Refuse, in writing, when:

- Project asks for "price-go-up" content. Iron rule 1 violation.
- Project asks for purchased replies / fake comments / botnet engagement.
  Iron rule 4 violation.
- Project's contract has unrenounced mint, no audit, anonymous team.
  Iron rule 2 / Phase 0 fail.
- Project pays only in their own unvested token. Phase 1 violation.
- Project requests undisclosed relationship. Iron rule 3 violation.
- Project's existing copy already promises returns. Phase 0 fail; they
  won't change for one launch.

A polite refusal template:

> Thanks for thinking of us. We can't take this engagement because [specific
> reason — point at iron rule]. We're happy to revisit if [specific change].
> No hard feelings.

## Reputation tracking

Every engagement goes in `learned/launches/{date}-{project}.md`:

- Scope, fee structure, what we promised, what we delivered
- Outcomes (ours and theirs — did the launch work?)
- Did the project rug, fade, or grow?
- What we'd reuse, what we'd refuse next time

The track record IS the marketing.
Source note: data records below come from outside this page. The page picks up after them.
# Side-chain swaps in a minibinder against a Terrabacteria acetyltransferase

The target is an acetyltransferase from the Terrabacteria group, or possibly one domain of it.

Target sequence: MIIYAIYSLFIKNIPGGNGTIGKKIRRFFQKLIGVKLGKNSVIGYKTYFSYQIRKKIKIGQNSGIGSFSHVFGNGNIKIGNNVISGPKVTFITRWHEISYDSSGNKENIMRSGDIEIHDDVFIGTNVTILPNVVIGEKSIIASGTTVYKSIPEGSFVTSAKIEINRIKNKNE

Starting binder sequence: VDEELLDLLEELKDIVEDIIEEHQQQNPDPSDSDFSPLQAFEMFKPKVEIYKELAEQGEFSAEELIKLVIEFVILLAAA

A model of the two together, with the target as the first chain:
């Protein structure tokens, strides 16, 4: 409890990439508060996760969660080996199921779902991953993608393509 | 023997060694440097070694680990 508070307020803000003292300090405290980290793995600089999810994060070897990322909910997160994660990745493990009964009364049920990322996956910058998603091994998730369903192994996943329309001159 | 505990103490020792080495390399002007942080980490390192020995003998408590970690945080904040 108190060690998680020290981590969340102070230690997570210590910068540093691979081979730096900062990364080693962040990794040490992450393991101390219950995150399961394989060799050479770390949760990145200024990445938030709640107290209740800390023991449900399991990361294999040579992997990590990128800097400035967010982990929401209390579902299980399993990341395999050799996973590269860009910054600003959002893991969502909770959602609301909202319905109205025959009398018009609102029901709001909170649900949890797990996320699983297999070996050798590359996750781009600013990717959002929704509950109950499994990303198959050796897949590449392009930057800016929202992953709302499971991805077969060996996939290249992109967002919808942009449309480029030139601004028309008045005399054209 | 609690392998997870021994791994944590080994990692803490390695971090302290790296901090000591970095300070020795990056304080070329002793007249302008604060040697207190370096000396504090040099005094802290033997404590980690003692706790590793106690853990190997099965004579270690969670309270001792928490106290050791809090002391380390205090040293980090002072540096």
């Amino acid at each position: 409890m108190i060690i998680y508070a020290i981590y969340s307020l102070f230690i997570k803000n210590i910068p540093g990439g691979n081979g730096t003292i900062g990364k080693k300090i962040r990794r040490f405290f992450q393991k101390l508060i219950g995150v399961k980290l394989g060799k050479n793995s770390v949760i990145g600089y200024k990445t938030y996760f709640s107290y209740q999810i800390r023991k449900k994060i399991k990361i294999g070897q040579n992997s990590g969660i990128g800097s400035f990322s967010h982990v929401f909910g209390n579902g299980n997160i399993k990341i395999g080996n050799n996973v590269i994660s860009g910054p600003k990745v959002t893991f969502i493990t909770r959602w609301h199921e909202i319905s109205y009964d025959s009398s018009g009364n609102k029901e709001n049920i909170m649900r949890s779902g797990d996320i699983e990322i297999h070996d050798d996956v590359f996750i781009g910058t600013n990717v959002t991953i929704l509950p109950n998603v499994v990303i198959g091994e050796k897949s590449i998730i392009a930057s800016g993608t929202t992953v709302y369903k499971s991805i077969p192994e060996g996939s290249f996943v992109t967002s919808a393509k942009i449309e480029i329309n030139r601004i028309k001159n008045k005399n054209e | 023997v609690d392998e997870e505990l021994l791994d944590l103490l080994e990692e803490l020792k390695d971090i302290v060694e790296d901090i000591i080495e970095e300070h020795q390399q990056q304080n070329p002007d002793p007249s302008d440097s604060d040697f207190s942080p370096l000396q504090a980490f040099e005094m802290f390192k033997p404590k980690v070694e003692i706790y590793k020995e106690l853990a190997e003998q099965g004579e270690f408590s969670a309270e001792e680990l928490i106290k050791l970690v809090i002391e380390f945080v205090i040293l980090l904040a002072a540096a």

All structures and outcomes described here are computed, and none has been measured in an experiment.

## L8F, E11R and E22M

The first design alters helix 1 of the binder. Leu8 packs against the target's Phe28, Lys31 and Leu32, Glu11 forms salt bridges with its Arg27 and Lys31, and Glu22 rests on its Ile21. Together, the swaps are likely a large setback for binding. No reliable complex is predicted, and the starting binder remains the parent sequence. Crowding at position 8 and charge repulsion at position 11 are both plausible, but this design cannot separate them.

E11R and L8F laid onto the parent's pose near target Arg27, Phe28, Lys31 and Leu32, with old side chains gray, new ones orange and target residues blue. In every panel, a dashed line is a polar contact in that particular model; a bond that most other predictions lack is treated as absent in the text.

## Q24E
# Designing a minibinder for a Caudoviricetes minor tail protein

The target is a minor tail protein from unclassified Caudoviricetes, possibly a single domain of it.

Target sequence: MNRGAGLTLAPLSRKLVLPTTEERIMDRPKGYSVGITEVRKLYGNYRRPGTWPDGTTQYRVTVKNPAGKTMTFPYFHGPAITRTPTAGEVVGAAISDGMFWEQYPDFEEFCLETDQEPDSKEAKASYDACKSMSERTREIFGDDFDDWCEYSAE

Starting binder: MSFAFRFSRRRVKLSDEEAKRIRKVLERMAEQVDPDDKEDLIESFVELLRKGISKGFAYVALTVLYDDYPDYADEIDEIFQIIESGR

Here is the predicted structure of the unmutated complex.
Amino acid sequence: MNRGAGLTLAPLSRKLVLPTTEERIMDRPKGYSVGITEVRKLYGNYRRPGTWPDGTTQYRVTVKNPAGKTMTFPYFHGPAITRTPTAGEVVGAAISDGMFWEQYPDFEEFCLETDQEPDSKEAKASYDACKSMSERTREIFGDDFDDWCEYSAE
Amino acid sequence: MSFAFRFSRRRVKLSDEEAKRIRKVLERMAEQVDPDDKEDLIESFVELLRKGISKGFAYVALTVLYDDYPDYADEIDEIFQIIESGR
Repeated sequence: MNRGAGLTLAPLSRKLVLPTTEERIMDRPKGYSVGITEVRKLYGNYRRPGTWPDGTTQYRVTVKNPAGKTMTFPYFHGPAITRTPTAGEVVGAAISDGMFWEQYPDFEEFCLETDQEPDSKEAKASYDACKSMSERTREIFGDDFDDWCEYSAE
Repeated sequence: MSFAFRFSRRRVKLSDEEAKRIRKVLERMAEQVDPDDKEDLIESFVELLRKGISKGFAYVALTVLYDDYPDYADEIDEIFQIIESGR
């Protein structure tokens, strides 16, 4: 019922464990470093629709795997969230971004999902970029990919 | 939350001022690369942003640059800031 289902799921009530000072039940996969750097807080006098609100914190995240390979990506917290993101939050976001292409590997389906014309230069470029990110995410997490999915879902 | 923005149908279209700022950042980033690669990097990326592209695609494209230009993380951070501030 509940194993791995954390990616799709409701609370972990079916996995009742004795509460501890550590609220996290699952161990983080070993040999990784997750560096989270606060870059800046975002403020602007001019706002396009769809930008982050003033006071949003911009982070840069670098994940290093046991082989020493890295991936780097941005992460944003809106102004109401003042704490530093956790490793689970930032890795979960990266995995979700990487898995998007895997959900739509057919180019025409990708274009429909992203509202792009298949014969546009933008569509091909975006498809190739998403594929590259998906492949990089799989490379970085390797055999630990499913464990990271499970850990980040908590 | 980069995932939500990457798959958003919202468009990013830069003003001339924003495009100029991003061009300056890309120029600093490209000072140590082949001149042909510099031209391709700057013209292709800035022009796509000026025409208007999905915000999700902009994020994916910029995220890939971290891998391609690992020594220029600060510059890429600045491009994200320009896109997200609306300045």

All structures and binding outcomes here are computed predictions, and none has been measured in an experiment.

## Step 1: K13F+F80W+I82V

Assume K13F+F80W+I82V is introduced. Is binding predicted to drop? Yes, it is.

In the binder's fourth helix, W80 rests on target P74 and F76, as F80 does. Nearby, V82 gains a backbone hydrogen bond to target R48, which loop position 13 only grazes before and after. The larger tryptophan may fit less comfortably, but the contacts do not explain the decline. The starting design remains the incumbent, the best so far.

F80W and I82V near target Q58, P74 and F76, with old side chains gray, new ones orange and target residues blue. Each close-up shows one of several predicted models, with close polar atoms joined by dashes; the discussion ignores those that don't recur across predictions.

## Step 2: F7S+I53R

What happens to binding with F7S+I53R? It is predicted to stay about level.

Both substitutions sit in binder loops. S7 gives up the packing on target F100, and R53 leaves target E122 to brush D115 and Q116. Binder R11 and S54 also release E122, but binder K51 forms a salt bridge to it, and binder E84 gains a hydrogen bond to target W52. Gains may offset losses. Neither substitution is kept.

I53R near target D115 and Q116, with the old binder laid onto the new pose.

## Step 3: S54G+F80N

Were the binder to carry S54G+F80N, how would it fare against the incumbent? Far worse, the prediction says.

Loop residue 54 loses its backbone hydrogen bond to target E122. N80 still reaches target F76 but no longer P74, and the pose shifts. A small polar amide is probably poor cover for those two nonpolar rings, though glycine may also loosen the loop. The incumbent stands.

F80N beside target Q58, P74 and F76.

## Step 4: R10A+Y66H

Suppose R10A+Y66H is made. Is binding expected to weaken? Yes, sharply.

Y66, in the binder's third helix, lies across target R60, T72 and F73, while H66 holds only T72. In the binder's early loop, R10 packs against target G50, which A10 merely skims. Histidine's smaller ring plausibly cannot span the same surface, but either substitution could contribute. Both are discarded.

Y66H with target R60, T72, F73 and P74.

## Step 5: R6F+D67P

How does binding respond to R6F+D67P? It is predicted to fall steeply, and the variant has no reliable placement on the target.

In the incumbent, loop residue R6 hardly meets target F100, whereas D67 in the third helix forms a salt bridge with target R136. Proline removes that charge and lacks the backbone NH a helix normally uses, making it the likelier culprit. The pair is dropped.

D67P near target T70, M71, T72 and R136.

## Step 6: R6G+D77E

One year in, the file ledger does the
sales work.

## Verify

- A real RPC/SDK call was issued (mainnet, devnet, or local validator) and the response payload is captured in the transcript, not just paraphrased
- Every transaction was simulated (`simulateTransaction` or equivalent) before any signing/sending step; simulation logs are attached
- For any signed/sent transaction, the resulting signature is recorded and confirmed on chain (status returned by `getSignatureStatuses` or an explorer URL)
- Slippage, priority-fee, and compute-unit limits were set explicitly with concrete numeric values, not left to library defaults
- Account addresses, mints, and program IDs used in the run match the documented crypto-launch-ops addresses for the targeted cluster (no mainnet/devnet mix-up)
- Failure path was exercised at least once (insufficient balance, stale oracle, expired blockhash, etc.) and the agent's error handling produced a human-readable message

## Anti-patterns to flag

- **Volume creep:** running 5 launches at once means none get the
  attention they paid for. Cap at 2 active engagements.
- **Reputation lending:** "just retweet this once for $X" is the path to
  becoming the platform that retweeted three rugs in a row. Refuse
  one-off boosts; only full engagements.
- **Team-friend discount:** doing a free launch for a friend's project
  with no qualification — same iron rules apply, or it doesn't happen.